In het eerste decennium van de 21e eeuw heeft het waterschap zijn beleid ten aanzien van het waterbeheer ingrijpend gewijzigd. Men ontwikkelde plannen om de Dommel weer een natuurlijker karakter te geven. De kanalisatie van de rivier zal over aanzienlijke afstanden ongedaan gemaakt worden, waardoor tegelijk de waterbergingscapaciteit van de rivier zal toenemen.
De kwaliteit van het Dommelwater is in de loop van de twintigste eeuw ernstig verslechterd als gevolg van het gebruik van kunstmest in de landbouw en door de intensieve veehouderij. Het water van de Dommel werd daardoor zeer voedselrijk. Ook de sterke verstedelijking droeg zijn steentje bij aan de vervuiling: de hoeveelheid afvalwater uit huishoudens en industrie nam aanzienlijk toe, terwijl zelfs een stad als Eindhoven tot in de jaren ’50 geen waterzuiveringsinstallatie had. Die kwam pas in 1963. Een groot aantal plaatsen in de regio was via transportleidingen op deze grote waterzuiveringsinstallatie van Eindhoven aangesloten. De maatregelen hebben hun vruchten afgeworpen: de waterkwaliteit van de Dommel is in de 21e eeuw behoorlijk vooruit gegaan.
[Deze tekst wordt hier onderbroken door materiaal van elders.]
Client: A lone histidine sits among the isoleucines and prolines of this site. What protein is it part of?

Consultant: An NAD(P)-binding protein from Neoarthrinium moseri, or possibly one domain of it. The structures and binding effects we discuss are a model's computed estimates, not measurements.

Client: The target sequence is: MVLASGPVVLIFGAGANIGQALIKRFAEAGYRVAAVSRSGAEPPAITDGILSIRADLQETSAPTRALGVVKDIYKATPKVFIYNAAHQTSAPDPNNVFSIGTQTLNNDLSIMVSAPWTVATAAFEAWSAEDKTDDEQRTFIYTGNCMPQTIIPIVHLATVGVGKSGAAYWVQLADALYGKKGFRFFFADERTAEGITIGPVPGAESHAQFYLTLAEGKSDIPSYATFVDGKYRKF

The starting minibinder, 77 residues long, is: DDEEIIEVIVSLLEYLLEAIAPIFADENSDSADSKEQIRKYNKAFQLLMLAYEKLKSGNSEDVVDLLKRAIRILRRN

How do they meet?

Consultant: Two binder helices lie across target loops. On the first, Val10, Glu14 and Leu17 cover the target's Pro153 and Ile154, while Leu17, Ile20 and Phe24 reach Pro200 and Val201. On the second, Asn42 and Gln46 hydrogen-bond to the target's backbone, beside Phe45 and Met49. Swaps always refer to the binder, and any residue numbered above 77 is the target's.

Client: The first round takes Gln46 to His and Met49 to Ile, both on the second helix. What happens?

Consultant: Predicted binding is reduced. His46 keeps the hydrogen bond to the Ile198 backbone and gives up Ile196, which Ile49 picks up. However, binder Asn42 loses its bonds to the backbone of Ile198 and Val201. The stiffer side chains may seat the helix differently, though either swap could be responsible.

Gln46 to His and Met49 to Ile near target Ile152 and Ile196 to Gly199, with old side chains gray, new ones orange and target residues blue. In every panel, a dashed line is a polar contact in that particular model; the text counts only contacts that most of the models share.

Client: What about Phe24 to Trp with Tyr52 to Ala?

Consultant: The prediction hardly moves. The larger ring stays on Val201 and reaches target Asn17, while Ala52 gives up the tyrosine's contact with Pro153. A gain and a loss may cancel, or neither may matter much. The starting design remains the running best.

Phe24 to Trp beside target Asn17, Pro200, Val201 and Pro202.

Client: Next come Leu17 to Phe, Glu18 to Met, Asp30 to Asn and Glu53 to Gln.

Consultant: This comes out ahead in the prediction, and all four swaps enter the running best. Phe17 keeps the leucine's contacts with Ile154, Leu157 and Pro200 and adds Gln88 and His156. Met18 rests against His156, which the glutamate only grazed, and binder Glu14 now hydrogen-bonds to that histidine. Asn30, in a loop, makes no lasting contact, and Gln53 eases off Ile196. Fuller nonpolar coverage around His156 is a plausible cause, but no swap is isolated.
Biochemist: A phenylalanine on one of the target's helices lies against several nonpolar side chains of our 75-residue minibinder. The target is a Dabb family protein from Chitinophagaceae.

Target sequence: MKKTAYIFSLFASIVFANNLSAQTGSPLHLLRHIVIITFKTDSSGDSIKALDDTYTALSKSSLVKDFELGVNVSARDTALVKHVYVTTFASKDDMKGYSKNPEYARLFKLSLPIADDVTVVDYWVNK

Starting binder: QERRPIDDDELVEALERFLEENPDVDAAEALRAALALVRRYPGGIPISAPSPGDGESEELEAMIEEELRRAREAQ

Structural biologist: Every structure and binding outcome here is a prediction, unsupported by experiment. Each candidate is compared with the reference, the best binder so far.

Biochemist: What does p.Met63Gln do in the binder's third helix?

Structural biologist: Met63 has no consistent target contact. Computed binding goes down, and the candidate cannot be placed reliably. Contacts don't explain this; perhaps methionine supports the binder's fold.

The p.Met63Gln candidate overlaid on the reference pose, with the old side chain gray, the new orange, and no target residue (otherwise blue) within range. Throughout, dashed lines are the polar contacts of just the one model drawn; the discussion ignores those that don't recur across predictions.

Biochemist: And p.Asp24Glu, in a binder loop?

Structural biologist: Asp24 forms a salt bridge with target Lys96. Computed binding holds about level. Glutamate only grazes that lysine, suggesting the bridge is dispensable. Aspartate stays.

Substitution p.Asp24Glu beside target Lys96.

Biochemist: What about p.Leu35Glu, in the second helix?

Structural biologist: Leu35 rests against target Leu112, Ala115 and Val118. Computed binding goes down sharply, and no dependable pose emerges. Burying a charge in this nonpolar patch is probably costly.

Ondanks de problemen die de watermolens in het verleden opleverden met betrekking tot de waterafvoer, zijn er langs de Dommel nog verschillende bewaard gebleven, zowel op Belgisch als op Nederlands grondgebied. Het gaat om molens in Overpelt (Kleinmolen, Wedelse Molen, Bemvoortse Molen en Slagmolen), Valkenswaard (Venbergse Watermolen), Dommelen (Dommelse Watermolen), Waalre (Volmolen), Eindhoven (Genneper watermolen) en Nederwetten (Hooidonkse watermolen). De historie van deze watermolens gaat vaak ver terug. Zo wordt de Wedelse Molen al in 710 vermeld.
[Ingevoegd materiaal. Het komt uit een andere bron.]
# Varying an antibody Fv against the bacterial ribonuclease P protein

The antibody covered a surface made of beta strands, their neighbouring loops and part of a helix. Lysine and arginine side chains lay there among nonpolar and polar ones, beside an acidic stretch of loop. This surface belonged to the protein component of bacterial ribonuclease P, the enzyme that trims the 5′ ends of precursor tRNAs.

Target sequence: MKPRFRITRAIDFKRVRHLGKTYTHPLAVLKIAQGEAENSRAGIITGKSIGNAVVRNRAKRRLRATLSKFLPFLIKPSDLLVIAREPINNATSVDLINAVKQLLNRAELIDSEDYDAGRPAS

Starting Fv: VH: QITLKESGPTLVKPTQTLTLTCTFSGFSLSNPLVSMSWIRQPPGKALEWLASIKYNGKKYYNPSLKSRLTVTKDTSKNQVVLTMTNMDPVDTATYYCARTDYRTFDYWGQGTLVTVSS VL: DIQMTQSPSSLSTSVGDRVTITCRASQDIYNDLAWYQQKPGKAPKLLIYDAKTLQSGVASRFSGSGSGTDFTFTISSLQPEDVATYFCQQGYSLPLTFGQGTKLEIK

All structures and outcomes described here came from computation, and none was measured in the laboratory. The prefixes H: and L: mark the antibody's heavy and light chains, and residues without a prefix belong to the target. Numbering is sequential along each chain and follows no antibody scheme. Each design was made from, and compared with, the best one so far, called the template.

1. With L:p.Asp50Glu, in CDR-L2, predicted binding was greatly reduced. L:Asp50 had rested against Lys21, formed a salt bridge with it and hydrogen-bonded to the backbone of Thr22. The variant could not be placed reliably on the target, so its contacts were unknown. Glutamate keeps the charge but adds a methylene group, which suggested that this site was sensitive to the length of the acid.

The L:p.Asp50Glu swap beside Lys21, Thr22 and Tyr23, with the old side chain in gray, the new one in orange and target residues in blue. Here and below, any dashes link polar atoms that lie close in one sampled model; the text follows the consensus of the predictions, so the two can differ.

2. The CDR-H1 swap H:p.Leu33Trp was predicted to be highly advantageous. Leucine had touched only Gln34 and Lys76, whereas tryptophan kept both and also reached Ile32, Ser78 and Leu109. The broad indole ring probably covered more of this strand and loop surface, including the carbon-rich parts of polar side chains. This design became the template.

Maar er zijn ook watermolens langs de Dommel geheel of gedeeltelijk verdwenen. Dat zijn de Loondermolen (tussen de Dommelse Watermolen en de Volmolen), de Stratumse Watermolen te Eindhoven en de Woenselse Watermolen te Woensel, de Wolfswinkelse Watermolen bij Son, de Borchmolen in Sint-Oedenrode, de Kasterense Watermolen, twee watermolens in Boxtel en de watermolen bij Herlaar.